American economist (born 1939)

Martha Farnsworth Riche (/ˈrɪtʃi/ RITCH-ee; born October 16, 1939) is an American economist who directed the United States Census Bureau from 1994 to 1998.

==Early life and pre-census career==
Riche was born in Ann Arbor, Michigan.
She studied labor economics at the University of Michigan, where she earned a bachelor's degree in economics in 1960. She stayed at Michigan for another year, earning a master's degree in 1961. Being female made her unable to obtain interviews at the banking firms she had been aiming for,
so instead she worked on productivity statistics at the Bureau of Labor Statistics from 1961 to 1976.

In 1976, she married an economist at Cornell University, and left Washington to move to Ithaca, New York.
In 1977, she completed a Ph.D. in French literature at Georgetown University. She writes that the subject is more strongly connected to her census work than it would seem, through "narrative structure" and "the story the data tell".

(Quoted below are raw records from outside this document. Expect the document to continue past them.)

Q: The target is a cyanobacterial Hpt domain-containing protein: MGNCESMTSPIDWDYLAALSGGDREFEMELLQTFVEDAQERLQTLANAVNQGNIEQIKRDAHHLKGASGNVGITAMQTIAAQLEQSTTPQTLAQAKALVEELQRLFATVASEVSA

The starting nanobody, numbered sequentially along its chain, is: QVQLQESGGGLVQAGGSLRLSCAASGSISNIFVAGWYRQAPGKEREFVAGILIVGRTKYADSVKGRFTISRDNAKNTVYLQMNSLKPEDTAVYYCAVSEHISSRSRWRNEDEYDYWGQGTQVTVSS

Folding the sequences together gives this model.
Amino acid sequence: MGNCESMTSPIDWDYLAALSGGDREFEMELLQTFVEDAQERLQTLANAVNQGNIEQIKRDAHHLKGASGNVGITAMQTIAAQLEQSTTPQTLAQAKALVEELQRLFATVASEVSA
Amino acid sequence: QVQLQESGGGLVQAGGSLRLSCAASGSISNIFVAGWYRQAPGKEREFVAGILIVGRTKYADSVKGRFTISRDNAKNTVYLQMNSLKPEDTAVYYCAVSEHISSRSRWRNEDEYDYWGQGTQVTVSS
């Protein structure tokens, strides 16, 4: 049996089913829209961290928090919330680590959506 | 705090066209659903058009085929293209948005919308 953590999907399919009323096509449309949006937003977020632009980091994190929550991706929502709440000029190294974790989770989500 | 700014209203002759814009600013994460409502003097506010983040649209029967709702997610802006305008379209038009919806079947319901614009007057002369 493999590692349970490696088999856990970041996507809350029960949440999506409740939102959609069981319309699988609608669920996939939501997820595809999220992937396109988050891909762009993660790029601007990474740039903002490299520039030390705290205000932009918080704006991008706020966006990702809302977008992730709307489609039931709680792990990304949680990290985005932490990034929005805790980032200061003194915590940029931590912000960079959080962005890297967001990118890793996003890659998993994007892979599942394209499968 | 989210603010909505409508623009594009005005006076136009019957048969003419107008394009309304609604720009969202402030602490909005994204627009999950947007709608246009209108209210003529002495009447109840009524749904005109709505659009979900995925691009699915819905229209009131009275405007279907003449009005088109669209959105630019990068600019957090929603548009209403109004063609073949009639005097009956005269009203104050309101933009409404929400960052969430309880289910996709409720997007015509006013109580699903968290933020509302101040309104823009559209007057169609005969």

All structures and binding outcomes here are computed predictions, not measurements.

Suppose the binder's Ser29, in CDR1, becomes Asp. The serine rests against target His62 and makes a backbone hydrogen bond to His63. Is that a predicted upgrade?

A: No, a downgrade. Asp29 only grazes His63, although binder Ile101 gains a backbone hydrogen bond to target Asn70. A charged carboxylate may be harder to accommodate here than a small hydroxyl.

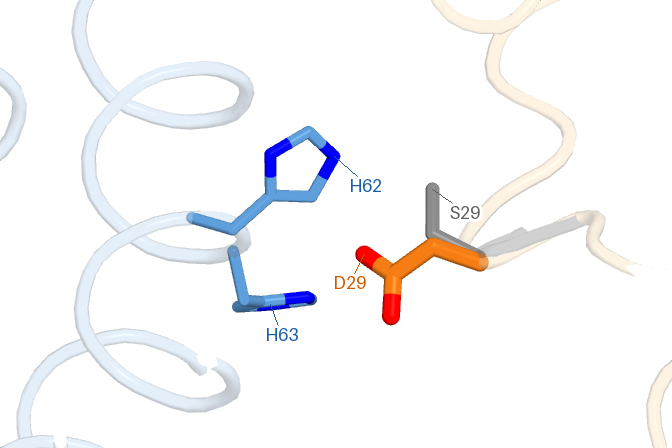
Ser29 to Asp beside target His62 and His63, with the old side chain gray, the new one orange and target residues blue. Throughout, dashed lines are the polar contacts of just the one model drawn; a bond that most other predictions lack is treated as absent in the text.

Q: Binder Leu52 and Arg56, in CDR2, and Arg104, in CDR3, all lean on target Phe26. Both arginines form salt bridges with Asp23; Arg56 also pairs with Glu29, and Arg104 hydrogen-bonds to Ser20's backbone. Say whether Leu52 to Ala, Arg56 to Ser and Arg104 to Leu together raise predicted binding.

For the next 13 years, from 1978 to 1991, she worked at American Demographics magazine, where she was one of the founding editors. She also became editor of another publication, The Numbers News, where she documented numerical trends such as the declining proportion of white men in the American population.
In 1983, her husband, then working at the Federal Trade Commission, was killed in a home invasion robbery in Alexandria, Virginia; Riche was shot as well, and ran screaming and bloodied to the house of a neighbor. She survived the shooting, and returned to Ithaca.
In 1991 she became director of policy studies at the Population Reference Bureau, a non-profit organization in Washington, D.C.

==Census==
Riche was appointed by Bill Clinton as director of the census in October 1994 and continued there until her resignation in January 1998.
While she was census director, Riche was elected as a Fellow of the American Statistical Association in 1995.

One of her priorities as census director was the replacement of the Standard Industrial Classification, which she had used at the Bureau of Labor Statistics, by the North American Industry Classification System. Although she cited only personal reasons in her resignation, it was seen as a sign that Congressional Republicans were winning in their fight to prevent the Census Bureau from using sampling techniques to correct for persistent undercounting of minorities and other underrepresented groups.
Riche had been among a group of officials pushing sampling, but was frequently frustrated by interruptions from higher-ups in the Commerce Department when she would speak to Congress on the issue.

==Later life==
After her resignation, Riche went into private consulting and took a research faculty position at the University of Maryland, College Park.
Later, she became a fellow at Cornell's Center for the Study of Society and Economy.